(Records excerpted from a collection)
*** Begin section ***

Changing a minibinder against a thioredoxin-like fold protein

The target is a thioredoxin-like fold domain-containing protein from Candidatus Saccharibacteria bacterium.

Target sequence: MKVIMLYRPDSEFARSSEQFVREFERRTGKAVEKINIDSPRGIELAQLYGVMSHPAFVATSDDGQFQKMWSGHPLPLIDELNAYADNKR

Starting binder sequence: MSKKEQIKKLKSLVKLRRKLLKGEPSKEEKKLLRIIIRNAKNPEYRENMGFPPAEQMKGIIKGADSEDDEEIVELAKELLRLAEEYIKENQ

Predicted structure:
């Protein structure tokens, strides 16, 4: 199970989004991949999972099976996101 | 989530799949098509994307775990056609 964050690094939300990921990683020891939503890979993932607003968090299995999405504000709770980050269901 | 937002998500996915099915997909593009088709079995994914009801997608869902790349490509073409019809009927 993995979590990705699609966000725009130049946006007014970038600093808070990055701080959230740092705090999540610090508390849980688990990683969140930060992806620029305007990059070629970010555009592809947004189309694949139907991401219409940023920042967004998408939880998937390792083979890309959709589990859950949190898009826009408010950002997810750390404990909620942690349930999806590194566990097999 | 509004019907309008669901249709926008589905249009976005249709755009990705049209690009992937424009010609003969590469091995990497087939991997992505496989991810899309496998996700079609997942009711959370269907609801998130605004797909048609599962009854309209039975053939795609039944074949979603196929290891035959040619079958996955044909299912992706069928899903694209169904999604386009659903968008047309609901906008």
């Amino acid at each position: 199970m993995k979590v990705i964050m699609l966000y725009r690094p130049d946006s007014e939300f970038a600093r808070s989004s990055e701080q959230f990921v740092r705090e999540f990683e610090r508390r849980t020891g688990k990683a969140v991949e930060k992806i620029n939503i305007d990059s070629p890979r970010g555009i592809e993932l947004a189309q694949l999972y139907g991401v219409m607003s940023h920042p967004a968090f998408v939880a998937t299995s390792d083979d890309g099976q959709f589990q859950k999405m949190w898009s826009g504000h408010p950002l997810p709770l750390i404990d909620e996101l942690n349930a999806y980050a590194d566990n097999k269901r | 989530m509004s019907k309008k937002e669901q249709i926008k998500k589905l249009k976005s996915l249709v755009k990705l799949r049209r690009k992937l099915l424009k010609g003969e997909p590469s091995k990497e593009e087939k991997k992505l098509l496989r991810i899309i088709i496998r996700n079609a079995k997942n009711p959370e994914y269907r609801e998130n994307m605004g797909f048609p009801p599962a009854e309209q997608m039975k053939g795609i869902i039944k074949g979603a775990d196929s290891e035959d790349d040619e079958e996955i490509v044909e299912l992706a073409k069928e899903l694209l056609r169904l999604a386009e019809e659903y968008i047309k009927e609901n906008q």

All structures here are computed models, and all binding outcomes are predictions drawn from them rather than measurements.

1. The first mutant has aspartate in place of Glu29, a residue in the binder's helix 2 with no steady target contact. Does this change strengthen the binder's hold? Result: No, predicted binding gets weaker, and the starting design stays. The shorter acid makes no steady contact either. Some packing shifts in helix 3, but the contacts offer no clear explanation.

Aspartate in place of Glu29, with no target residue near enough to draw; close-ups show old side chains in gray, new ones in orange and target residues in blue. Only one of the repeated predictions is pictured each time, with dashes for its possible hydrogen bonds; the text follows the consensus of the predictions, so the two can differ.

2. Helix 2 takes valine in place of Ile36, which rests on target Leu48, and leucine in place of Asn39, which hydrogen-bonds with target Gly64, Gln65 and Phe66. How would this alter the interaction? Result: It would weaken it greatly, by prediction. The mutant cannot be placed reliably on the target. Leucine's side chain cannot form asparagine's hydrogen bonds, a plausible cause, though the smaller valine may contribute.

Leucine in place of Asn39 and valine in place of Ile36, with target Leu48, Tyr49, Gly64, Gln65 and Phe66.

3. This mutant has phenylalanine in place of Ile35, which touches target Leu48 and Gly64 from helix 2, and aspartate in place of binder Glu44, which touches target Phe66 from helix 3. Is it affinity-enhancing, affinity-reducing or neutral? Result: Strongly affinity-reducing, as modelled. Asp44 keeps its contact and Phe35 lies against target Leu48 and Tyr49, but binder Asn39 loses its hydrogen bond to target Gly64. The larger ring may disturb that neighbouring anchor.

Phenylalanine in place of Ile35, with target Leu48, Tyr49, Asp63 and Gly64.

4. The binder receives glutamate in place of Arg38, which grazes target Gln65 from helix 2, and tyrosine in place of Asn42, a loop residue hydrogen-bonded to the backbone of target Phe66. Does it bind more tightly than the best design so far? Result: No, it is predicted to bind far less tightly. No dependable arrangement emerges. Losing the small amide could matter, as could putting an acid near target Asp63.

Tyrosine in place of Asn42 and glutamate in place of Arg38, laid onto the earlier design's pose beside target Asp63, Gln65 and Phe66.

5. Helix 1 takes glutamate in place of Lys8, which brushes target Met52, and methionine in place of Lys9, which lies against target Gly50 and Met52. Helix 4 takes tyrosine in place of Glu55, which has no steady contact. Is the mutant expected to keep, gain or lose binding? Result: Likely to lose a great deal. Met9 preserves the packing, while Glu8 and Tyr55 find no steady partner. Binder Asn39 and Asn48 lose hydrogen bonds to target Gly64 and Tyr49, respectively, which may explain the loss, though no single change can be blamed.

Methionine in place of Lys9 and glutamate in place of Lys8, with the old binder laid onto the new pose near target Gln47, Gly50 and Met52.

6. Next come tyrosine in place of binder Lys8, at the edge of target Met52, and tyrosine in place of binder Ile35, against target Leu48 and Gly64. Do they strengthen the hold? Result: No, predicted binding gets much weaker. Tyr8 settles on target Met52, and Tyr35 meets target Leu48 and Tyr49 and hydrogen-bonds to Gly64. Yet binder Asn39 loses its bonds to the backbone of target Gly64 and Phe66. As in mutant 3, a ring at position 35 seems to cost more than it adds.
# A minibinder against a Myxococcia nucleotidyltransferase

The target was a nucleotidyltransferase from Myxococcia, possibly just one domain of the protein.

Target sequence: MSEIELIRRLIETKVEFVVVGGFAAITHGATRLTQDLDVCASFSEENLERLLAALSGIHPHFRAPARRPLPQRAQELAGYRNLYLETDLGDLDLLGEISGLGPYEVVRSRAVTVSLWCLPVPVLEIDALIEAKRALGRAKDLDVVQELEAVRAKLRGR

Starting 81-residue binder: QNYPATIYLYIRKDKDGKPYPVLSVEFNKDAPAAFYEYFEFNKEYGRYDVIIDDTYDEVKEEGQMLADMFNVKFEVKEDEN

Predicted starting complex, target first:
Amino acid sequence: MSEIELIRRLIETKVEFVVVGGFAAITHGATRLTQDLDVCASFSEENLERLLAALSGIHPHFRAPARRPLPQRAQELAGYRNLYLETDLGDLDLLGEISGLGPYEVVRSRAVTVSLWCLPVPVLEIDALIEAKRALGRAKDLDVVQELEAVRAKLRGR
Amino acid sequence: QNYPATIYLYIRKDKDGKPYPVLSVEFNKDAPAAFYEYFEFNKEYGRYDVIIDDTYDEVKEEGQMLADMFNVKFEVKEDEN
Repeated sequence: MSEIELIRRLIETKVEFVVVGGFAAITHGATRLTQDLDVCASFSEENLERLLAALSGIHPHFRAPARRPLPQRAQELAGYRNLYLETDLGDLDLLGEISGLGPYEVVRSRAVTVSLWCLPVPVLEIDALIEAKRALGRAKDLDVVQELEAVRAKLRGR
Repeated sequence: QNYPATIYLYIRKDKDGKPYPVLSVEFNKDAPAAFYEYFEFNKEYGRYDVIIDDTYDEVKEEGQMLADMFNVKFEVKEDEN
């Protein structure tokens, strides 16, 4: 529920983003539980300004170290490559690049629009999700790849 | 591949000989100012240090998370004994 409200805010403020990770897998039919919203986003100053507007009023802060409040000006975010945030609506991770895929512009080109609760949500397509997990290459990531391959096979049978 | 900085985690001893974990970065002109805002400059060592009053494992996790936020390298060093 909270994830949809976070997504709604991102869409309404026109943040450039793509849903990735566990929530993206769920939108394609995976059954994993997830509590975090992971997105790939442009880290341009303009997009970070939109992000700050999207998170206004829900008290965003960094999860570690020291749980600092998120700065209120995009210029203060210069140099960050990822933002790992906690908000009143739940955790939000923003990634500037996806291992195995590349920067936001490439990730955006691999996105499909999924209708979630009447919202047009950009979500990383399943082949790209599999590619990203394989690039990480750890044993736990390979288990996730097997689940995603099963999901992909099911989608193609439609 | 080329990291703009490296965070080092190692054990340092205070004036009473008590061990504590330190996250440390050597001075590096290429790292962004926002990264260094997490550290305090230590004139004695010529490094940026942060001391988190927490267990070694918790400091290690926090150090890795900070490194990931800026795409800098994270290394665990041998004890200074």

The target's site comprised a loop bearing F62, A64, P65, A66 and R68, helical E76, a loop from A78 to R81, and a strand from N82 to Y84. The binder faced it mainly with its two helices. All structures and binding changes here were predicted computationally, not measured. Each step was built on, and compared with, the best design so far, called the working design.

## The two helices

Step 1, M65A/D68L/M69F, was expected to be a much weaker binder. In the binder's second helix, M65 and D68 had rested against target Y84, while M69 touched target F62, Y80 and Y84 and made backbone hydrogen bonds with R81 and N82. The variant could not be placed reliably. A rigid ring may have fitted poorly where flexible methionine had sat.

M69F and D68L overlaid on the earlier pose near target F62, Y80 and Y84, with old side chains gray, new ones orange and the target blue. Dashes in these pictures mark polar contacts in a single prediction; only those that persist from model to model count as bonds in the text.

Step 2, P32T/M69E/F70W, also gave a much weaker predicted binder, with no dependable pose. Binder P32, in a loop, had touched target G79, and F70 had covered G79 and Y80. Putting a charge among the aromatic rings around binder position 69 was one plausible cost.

*** End section ***

Task to carry out:
Begin with the first line of the data above and, please, print each line exactly until you have printed the line containing "16, 4: 199970989004991949999972099976996101"; print nothing else.

Response below:
Changing a minibinder against a thioredoxin-like fold protein

The target is a thioredoxin-like fold domain-containing protein from Candidatus Saccharibacteria bacterium.

Target sequence: MKVIMLYRPDSEFARSSEQFVREFERRTGKAVEKINIDSPRGIELAQLYGVMSHPAFVATSDDGQFQKMWSGHPLPLIDELNAYADNKR

Starting binder sequence: MSKKEQIKKLKSLVKLRRKLLKGEPSKEEKKLLRIIIRNAKNPEYRENMGFPPAEQMKGIIKGADSEDDEEIVELAKELLRLAEEYIKENQ

Predicted structure:
């Protein structure tokens, strides 16, 4: 199970989004991949999972099976996101 | 989530799949098509994307775990056609 964050690094939300990921990683020891939503890979993932607003968090299995999405504000709770980050269901 | 937002998500996915099915997909593009088709079995994914009801997608869902790349490509073409019809009927 993995979590990705699609966000725009130049946006007014970038600093808070990055701080959230740092705090999540610090508390849980688990990683969140930060992806620029305007990059070629970010555009592809947004189309694949139907991401219409940023920042967004998408939880998937390792083979890309959709589990859950949190898009826009408010950002997810750390404990909620942690349930999806590194566990097999 | 509004019907309008669901249709926008589905249009976005249709755009990705049209690009992937424009010609003969590469091995990497087939991997992505496989991810899309496998996700079609997942009711959370269907609801998130605004797909048609599962009854309209039975053939795609039944074949979603196929290891035959040619079958996955044909299912992706069928899903694209169904999604386009659903968008047309609901906008």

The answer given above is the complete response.